Doubt, by John Patrick Shanley, is a classic drama, and it shows clearly the strengths and limitations of the drama form. Because of the form’s emphasis on moral argument, the best drama tries to cut the particular issue as close to 51-49 as it can. And Shanley does this quite well. Sister Aloysius is a hard, bigoted, rule-bound woman who accuses another human being of a heinous crime based on no evidence but a feeling. But she is probably right. Father Flynn is a compassionate, gentle and decent man who wants to bring fun and community to the school. But he may be molesting boys. The boy whom the priest is accused of molesting is the first black child at the school. And Father Flynn is his only friend.
This balance and complexity is Doubt’s great strength and allows Shanley to create two powerful scenes between the nun and the priest that have the quality of a heavyweight fight. But Doubt’s great failure – and it is the most serious mistake a drama can make – is that the
story is nothing but moral argument. Drama must always be a story first, and that means plot and character development.

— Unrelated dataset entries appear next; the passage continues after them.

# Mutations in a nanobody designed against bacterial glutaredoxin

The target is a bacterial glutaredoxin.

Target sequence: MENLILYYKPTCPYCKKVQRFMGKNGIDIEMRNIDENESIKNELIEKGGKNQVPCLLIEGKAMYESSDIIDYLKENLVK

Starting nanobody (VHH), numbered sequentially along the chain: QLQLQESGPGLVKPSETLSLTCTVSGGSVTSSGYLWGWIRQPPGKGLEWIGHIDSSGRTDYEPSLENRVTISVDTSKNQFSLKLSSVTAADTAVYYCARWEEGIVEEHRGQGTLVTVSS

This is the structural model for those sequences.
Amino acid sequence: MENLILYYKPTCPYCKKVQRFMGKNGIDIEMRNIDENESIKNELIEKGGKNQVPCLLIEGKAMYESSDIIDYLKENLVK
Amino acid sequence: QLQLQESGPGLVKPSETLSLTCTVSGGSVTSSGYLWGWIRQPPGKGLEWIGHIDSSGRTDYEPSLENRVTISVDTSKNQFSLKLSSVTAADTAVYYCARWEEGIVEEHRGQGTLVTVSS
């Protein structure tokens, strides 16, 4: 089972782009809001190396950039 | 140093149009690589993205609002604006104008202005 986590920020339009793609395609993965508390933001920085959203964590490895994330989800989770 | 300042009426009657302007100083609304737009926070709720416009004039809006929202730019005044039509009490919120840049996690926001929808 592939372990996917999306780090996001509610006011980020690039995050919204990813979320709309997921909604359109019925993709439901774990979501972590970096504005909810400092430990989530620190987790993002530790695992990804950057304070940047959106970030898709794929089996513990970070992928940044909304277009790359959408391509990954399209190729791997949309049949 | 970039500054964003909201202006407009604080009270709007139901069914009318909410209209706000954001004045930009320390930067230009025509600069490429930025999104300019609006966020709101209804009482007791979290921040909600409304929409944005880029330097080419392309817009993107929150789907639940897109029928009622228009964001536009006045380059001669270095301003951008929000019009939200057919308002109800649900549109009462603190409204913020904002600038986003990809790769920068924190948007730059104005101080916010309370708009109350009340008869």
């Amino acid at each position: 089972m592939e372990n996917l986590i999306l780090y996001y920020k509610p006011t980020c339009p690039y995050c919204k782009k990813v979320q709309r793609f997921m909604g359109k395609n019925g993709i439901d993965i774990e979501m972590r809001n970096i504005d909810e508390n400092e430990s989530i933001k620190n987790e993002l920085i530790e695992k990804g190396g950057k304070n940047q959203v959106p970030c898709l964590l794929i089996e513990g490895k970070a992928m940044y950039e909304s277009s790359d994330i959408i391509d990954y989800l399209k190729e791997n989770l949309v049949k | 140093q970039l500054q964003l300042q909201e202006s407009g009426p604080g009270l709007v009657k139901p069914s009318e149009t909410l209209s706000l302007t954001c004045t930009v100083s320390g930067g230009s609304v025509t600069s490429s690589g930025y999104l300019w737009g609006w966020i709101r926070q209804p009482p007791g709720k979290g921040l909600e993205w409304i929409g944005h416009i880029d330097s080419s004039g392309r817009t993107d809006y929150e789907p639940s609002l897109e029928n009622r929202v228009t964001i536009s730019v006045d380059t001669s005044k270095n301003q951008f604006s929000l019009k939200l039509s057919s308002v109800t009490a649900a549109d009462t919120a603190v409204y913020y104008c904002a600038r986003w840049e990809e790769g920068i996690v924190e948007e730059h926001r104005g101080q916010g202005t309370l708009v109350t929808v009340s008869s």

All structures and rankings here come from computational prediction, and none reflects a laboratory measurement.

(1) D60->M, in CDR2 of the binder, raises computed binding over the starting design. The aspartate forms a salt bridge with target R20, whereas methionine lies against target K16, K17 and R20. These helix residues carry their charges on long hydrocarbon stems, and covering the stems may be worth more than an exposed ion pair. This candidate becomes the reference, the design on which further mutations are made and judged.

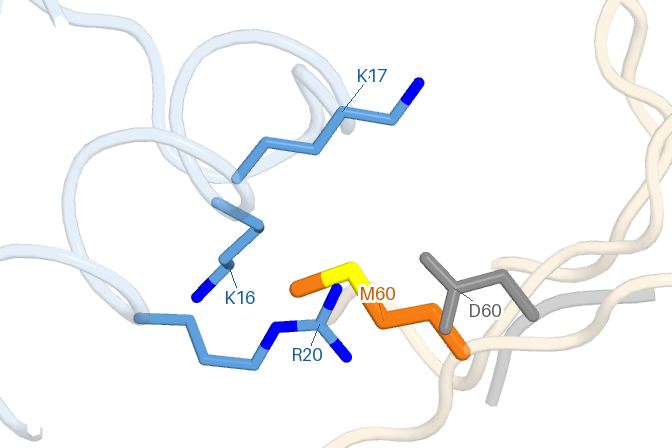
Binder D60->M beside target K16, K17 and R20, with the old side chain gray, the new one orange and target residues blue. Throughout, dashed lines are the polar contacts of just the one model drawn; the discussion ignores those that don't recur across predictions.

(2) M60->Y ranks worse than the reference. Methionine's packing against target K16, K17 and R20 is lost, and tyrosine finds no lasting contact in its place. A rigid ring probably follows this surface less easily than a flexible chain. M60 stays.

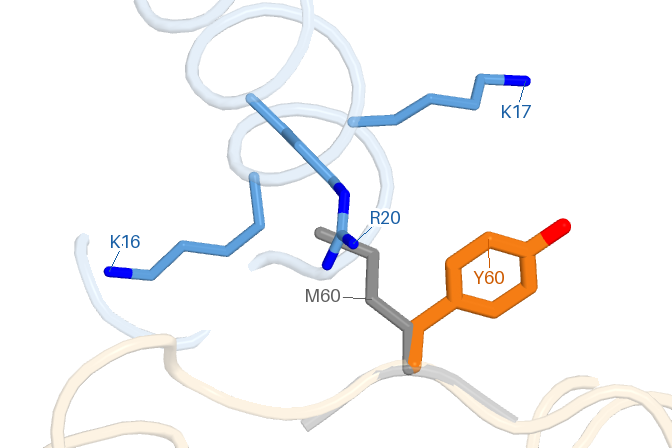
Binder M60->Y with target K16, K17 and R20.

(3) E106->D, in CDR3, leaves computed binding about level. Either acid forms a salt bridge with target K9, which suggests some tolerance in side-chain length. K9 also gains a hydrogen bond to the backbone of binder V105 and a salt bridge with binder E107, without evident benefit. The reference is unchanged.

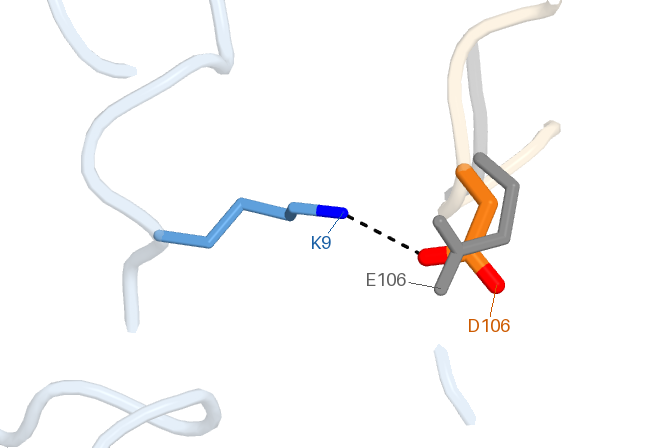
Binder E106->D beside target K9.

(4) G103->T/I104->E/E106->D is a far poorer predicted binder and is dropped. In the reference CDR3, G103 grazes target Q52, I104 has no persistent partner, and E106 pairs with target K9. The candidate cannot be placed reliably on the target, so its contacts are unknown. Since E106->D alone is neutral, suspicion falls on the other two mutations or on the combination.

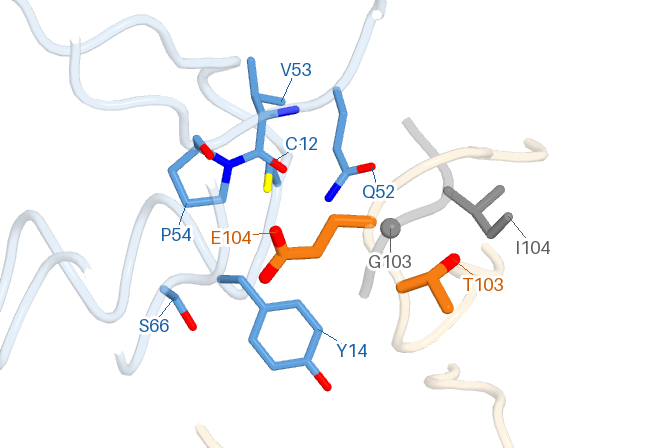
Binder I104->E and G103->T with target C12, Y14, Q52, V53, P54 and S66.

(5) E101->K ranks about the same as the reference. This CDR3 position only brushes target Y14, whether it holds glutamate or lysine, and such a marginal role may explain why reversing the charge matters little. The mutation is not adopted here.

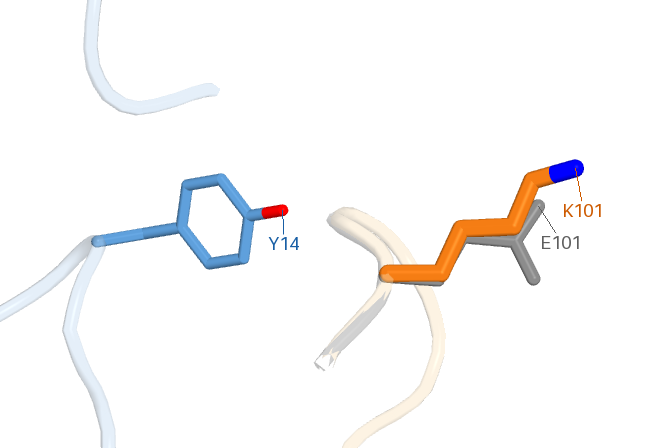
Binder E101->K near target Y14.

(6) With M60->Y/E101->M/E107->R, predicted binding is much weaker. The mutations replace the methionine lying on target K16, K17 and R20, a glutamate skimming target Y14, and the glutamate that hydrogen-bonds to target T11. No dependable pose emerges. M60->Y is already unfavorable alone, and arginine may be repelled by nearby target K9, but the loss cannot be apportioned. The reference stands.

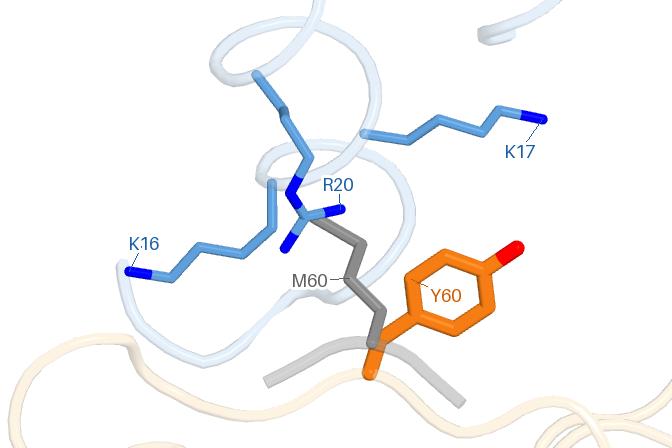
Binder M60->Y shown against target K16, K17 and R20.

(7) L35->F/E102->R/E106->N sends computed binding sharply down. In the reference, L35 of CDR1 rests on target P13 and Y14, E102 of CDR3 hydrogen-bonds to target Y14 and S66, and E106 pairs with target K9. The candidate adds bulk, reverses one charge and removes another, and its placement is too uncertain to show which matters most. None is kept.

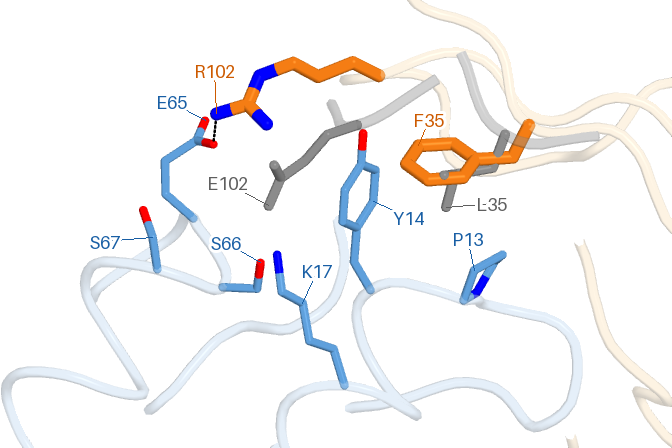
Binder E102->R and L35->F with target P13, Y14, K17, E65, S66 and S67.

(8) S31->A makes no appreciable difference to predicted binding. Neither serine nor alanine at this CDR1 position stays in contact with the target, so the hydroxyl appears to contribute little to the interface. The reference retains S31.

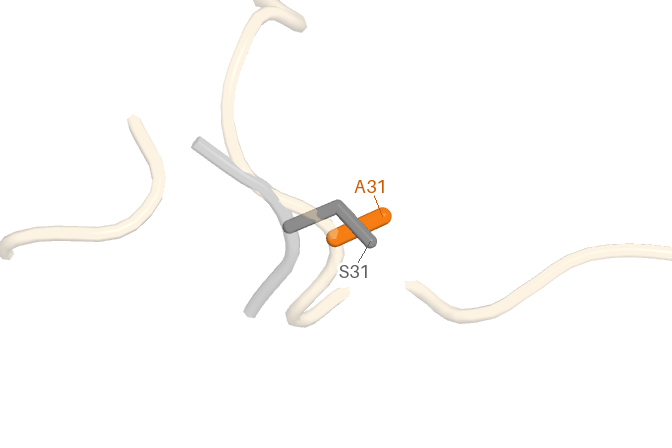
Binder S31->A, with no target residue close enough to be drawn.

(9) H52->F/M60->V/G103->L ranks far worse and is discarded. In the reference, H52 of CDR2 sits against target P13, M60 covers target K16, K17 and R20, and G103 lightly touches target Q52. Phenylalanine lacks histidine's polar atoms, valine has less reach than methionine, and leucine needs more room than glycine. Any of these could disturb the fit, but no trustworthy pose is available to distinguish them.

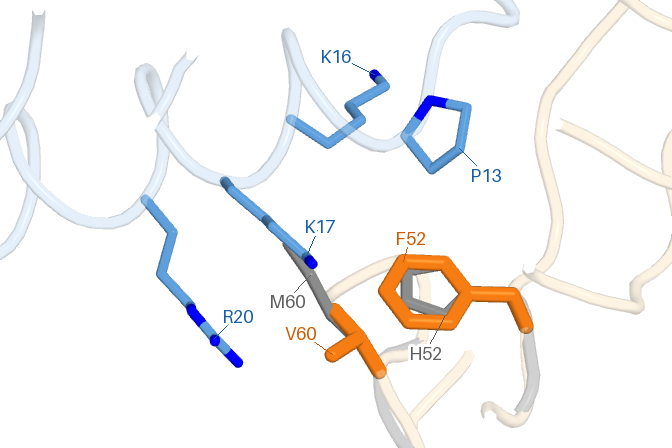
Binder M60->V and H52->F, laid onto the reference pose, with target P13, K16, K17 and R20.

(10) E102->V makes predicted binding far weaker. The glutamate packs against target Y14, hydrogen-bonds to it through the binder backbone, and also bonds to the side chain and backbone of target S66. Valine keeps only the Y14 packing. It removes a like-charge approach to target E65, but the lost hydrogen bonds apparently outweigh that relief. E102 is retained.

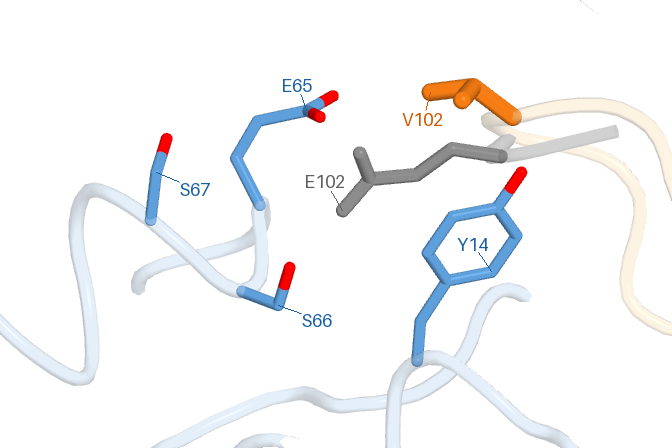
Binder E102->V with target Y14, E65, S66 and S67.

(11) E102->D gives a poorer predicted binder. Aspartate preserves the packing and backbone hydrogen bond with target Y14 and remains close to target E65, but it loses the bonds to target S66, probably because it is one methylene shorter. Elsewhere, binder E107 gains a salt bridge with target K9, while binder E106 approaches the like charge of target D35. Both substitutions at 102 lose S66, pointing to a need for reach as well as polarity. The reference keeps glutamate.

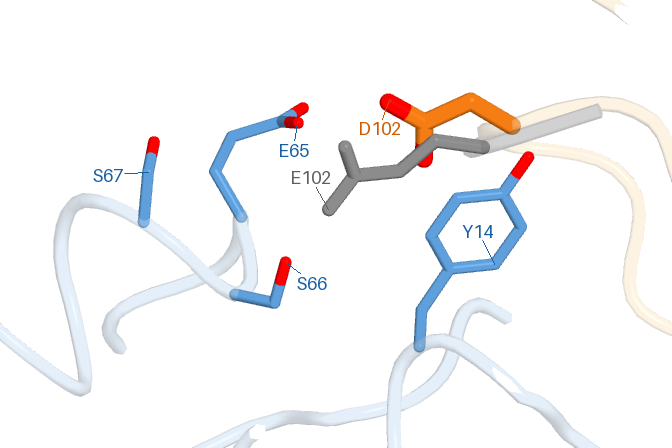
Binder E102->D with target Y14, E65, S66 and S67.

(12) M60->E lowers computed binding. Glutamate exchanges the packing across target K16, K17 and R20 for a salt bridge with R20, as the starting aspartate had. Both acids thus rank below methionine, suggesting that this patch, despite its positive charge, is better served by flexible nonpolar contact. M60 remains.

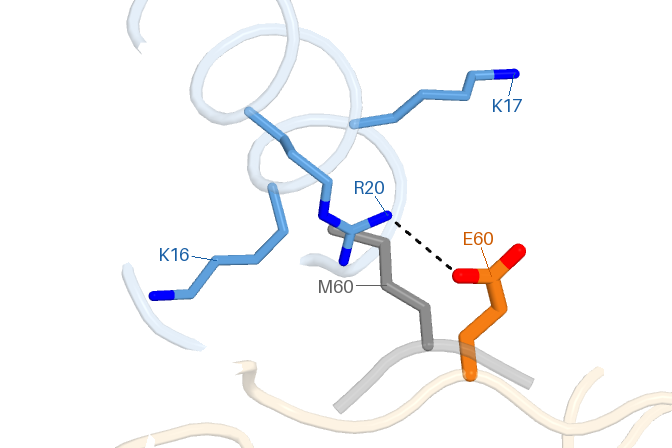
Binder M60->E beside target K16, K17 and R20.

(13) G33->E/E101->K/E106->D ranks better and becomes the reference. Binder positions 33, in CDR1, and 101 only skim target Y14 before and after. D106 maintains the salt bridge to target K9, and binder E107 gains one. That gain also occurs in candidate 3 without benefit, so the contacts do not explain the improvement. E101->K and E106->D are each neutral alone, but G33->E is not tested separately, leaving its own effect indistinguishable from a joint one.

Plot and character development are the scaffolding on which moral argument must stand. Plot is based on surprise. It’s what delights us. It’s the game that seduces the audience into facing the pain the drama ultimately causes its characters and all who watch them. Character development is what makes the audience care about the people going through the struggle. It’s what makes the emotional connection.
Doubt has virtually no plot or character development. We see four characters dealing with a crisis that Sister Aloysius has brought to a head. Almost the entire story is played out in the two big scenes between the priest and the nun. Since the film has no plot or character development, it creates little emotional connection with the audience, so the argument remains intellectual and the mechanics of the drama come to the surface.
Without an emotional connection, everything in the film boils down to the quality of the moral accounting, and in this the drama fails. Sister Aloysius uses trickery to force the priest out, but this trickery is not unreasonable or extreme. And it indicates that the priest was probably guilty. So the film ends up supporting not so much her method of attack but her original certainty that he is guilty, even though it is based on nothing but a feeling. This is highly suspect.
Shanley seems to realize his moral accounting is skewed. So he has the nun experience an emotional breakdown in the final scene, in which she cries out that she has “such doubts.” But this moment is both intellectually unbelievable and emotionally phony. Try as hard as she can, Meryl Streep can’t bring it off. And if Meryl Streep can’t bring it off, there’s a good chance the problem is in the script. The result for the audience is a huge letdown. Because the nun’s final breakdown and confession of doubt is unbelievable, it doesn’t correct the imbalance of the moral argument.
Screenwriters who wish to write drama can learn much from this film, especially from its complexity and its hard-hitting dialogue. But most of all we can learn that even drama is a story first, and the old foundations of plot and character development are the keys to greatness.